So who's next? So Pythagorus is very early in our story, and yet Socrates, who's a main figure, was born just shortly after Pythagorus died. So Socrates could be essentially the grandson of Pythagorus, and Plato the son of Socrates, and so on, so we're getting now into a denser scale of generations as it were. And the next generation after Plato, Aristotle. And then, of course, leading up to Euclid, which is one of these outlines. Here is Euclid carrying all of Greek mathematics from Athens to Alexandria, and here he is on our list. I'll stop here. Eventually all of this data gets to the class locker, it takes me about a week after each lecture. Two lines I'd like to add here are for the two schools, the Academy -- Academy means playing field and Plato took this name or this name was given to his school because of its location and this began in 385, and this bifrication actually occurs between Plato and Aristotle and as we take some small piece of this chronograph and blow it up to -- zoom into a larger view, we'll see more details on this generation between Plato and Aristotle in order to dissect, as it were, the cultural- historical background of this great bifrication. So this other school started in 335, so 50 years later, this one by Plato, and this one by Aristotle, after he split, called the Leucium. And this also named after the location of the school which was in a temple of Apollo Leuceus(?). The Lyceum in English. So all of these words and names and so on I'll pronounce various different ways depending on how I'm thinking or doing it right or making an error and so on. I don't insist on any authentic pronounciation of these names, because it's just too difficult. The names started in Attick Greek, then they're translated into Byzantine Greek which is essentially like modern Greek, and then into Latin when you get these letters attached, and transformed a little bit to facilitate Latin pronounciation, and then from Latin maybe to Arabic and so on. So with each change, the pronounciation, the spelling and everything is changed beyond recognition, and now we have English. We have the dictionary. If you look in your encyclopedia how to pronounce this name it will say Pythagorus, but in Ancient Greek that would be `Pitagorus.'
[in response to question] That must be a mistake. This is the dates of his writing, though I don't actually know the dates of his birth and death.

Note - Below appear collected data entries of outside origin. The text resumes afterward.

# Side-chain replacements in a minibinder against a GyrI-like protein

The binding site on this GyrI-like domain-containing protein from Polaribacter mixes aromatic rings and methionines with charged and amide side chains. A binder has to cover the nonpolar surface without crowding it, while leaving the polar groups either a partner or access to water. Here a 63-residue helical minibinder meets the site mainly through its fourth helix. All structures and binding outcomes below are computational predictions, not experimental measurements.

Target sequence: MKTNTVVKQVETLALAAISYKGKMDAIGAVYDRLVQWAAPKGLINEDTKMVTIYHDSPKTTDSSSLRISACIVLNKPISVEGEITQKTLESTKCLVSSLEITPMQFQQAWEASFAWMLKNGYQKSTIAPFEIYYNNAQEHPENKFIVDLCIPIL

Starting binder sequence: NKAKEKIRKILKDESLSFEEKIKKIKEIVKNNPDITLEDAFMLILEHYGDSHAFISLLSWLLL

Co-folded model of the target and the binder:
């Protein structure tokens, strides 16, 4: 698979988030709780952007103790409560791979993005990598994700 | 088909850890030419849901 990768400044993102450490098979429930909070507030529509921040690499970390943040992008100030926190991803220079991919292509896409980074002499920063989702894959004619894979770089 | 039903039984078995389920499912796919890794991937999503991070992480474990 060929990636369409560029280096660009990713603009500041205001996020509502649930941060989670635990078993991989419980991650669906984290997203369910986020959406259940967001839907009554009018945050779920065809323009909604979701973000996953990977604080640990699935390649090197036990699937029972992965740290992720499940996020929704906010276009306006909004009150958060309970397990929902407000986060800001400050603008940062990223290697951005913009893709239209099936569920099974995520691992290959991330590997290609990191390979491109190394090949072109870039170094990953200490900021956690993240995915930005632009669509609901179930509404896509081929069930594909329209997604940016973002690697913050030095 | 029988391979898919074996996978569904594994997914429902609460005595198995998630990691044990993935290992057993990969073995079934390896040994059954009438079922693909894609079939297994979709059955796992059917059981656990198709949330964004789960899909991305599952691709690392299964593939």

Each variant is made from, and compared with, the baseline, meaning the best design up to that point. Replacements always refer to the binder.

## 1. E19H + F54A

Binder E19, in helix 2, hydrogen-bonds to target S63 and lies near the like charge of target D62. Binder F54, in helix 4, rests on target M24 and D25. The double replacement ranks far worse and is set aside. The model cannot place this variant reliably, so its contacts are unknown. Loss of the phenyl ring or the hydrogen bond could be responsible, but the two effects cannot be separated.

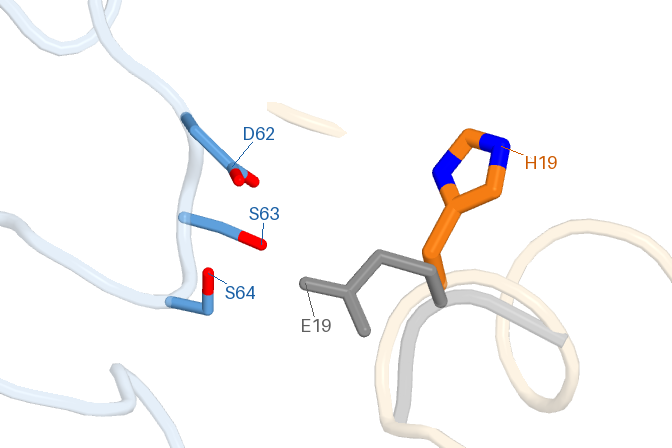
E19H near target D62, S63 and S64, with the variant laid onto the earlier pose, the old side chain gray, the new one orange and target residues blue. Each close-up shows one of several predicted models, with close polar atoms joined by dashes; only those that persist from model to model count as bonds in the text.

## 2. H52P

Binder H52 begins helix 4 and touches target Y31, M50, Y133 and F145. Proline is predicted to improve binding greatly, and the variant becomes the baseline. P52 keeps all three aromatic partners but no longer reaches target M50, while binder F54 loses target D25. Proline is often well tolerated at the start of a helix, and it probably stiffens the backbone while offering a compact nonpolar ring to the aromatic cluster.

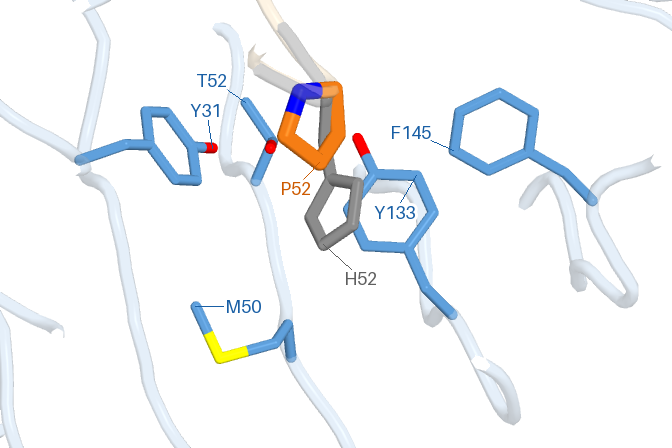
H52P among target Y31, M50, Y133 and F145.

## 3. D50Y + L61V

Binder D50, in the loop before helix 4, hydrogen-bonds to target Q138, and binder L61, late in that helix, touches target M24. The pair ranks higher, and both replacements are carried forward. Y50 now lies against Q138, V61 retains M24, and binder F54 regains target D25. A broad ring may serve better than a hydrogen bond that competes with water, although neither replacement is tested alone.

These ended in 529 when Justinian closed all pagan schools and these among them. But the high time of the Academy was just the part during Plato's lifetime. Plato died in 347, so that's just shortly after it started. That's the high period. And Aristotle died in 322, so just in each case about a dozen years we have the high time. And of course the Platonic Academy was the original university. It had students and a curriculum. And the curriculum is described in detail in Plato's Republic. And there used to be four branches of so-called mathematics were taught, and one of them is astronomy and one is music and the other two are algebra, what we would call algebra they called arithmetic and geometry.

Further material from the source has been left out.